High switching frequency to optimize system noise

At present, the common switching frequency of Si inverter is 5-10 kHz, and the system will generate 5-20 kHz switching noise, which is easy to cause discomfort in the frequency range that can be heard by the human ear. With the SiC device, by increasing the switching frequency to 40 kHz, the switching noise frequency generated by the system can exceed the frequency range that can be heard by the human ear. At the same time, the switching frequency is increased to help reduce the current control harmonics, thereby reducing electromagnetic noise and improving the driving experience of the vehicle.

But the current use of SiC devices also presents great challenges.

SiC devices are more expensive

Since the current SiC chip process is not as mature as Si, mainly for 4-inch wafers, the material utilization rate is not high, and the Si chip wafer has been developed to 8 inches or even 12 inches. On the other hand, the demand for SiC chips on the market has not yet increased, and on the other hand, the cost of SiC chips is relatively high.

SiC device packaging technology development lags behind

At present, many mainstream power device suppliers in the world have researched and developed SiC chips, but in contrast, the development of packaging technology for SiC devices lags behind. Compared with Si chip, SiC chip has higher temperature resistance and its operating temperature can exceed 200 degrees. However, the sealing technology used in SiC module is still designed with Si module, and its reliability and life cannot meet 200 degrees. Job requirements. The application conditions of the SiC chip are limited.

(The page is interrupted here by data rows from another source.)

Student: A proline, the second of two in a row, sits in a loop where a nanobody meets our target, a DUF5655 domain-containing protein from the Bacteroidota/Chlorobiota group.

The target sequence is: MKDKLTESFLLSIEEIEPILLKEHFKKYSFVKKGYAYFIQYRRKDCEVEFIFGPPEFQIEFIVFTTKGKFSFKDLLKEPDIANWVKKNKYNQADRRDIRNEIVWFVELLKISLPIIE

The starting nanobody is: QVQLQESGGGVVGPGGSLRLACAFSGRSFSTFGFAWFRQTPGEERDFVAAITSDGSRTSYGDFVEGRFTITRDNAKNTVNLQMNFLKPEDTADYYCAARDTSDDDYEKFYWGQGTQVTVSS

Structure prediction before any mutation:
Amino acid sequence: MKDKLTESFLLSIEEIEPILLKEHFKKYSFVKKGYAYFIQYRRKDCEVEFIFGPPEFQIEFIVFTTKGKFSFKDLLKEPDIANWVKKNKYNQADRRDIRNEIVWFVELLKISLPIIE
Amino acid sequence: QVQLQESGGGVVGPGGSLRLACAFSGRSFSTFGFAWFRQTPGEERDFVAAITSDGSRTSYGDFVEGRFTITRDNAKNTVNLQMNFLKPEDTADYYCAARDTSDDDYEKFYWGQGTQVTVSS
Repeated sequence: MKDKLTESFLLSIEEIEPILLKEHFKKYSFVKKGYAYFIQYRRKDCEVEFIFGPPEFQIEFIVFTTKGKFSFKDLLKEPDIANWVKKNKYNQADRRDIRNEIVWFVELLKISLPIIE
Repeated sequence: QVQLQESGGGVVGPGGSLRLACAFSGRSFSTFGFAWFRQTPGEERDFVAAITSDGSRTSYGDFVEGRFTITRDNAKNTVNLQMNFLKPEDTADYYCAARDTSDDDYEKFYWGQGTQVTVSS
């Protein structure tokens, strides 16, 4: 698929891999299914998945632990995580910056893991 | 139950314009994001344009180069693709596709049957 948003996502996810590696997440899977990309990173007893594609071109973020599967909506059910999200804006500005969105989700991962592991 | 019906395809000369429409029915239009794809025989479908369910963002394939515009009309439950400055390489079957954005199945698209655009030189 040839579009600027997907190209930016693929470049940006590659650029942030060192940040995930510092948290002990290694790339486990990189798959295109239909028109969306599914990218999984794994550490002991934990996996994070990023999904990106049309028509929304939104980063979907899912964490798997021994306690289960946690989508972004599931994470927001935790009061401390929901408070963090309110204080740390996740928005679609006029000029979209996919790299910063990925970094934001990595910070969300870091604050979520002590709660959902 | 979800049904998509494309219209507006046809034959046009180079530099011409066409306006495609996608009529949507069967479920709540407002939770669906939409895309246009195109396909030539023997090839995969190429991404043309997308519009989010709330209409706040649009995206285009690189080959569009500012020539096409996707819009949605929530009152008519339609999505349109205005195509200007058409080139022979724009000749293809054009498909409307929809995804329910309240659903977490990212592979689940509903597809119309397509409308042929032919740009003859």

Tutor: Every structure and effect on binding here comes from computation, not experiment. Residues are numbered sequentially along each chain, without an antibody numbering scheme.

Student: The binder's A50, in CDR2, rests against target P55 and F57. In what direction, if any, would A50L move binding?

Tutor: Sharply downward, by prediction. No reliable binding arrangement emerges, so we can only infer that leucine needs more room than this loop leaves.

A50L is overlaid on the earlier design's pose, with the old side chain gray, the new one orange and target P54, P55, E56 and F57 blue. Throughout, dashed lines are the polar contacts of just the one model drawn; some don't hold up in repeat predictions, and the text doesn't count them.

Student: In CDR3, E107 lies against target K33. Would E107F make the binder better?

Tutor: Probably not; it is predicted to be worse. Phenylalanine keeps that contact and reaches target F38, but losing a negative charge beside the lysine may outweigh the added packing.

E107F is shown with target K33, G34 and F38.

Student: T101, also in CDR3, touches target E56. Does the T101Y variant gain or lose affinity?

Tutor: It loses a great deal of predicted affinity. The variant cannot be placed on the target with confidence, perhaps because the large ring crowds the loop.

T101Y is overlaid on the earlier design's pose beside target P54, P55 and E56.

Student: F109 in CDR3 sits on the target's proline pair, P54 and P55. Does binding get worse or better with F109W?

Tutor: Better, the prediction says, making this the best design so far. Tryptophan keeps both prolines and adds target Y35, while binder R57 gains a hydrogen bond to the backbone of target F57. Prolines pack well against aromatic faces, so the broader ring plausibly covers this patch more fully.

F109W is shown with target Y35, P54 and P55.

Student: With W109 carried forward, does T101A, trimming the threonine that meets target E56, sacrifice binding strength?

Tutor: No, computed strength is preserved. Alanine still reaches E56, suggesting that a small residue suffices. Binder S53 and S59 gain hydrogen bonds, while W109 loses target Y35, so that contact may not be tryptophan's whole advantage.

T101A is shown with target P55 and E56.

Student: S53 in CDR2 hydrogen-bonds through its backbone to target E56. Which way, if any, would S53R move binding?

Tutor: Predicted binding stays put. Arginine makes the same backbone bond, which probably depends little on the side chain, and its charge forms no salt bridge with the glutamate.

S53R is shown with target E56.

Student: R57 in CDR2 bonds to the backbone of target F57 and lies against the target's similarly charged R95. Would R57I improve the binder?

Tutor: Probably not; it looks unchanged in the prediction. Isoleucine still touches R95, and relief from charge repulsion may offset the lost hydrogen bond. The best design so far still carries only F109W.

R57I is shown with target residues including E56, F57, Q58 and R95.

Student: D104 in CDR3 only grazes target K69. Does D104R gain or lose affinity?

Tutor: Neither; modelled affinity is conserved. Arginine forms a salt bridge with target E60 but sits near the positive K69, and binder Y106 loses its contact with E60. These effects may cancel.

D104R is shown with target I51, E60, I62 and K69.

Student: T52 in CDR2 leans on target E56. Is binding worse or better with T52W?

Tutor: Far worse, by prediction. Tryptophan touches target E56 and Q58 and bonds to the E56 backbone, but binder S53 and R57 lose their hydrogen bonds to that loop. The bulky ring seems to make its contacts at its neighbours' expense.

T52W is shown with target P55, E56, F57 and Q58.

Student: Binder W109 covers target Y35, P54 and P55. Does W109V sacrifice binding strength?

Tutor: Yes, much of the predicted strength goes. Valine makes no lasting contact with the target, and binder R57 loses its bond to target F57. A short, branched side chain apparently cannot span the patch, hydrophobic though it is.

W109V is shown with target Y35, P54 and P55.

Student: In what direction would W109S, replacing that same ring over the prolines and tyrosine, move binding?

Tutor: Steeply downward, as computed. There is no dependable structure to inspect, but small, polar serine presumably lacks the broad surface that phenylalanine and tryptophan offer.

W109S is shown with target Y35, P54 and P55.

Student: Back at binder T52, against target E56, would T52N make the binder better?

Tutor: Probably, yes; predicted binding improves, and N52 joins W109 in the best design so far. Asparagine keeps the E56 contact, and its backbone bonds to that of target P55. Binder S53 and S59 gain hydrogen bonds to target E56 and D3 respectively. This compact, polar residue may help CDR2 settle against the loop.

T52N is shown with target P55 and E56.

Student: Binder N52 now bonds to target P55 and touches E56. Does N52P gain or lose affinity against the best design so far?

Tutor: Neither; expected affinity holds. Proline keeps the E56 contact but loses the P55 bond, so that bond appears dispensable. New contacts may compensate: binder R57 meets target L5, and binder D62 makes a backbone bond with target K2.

Drive protection technology

Compared with the Si chip, the short-circuit withstand capability of the SiC chip is greatly reduced. Therefore, in order to prevent short-circuit failure of the SiC device during operation, the drive circuit needs to have a lower response time, which is proposed for the protection technology of the SiC device drive circuit. A big challenge.

Thermal design

Since the area of a single SiC chip is small, in order to achieve high power output, it is necessary to use more chips in parallel. How to make reasonable layout design of the chip inside the module to ensure the thermal balance between the chips and monitor the hot spot temperature of the chip is a big challenge.

EMI and insulation problems caused by high switching speed

Compared with Si devices, the switching speed of SiC devices can be significantly improved, and the di/dt and dv/dt in the switching process are improved, although this helps to reduce the switching loss of the device, but on the other hand it will produce Serious EMI problems, how to properly design the control circuit and filter circuit to suppress EMI is also an important issue. At the same time, high dv/dt adversely affects the insulation of the motor windings, which may accelerate the aging of the insulating parts such as the enameled wire and the insulating ring, thus bringing new challenges to the insulation design of the motor.

to sum up

Although the current SiC device process is not as mature as Si, the development of SiC package is relatively lagging, and the price of the device is several times higher than that of Si. However, with the maturity of device technology and the increasing demand for SiC devices in the market, these disadvantages will be gradually smoothed out, and SiC devices are inherently high withstand voltage, high switching frequency, low loss and so on. The advantages also determine that it can be used more and more widely as a very competitive material in the future.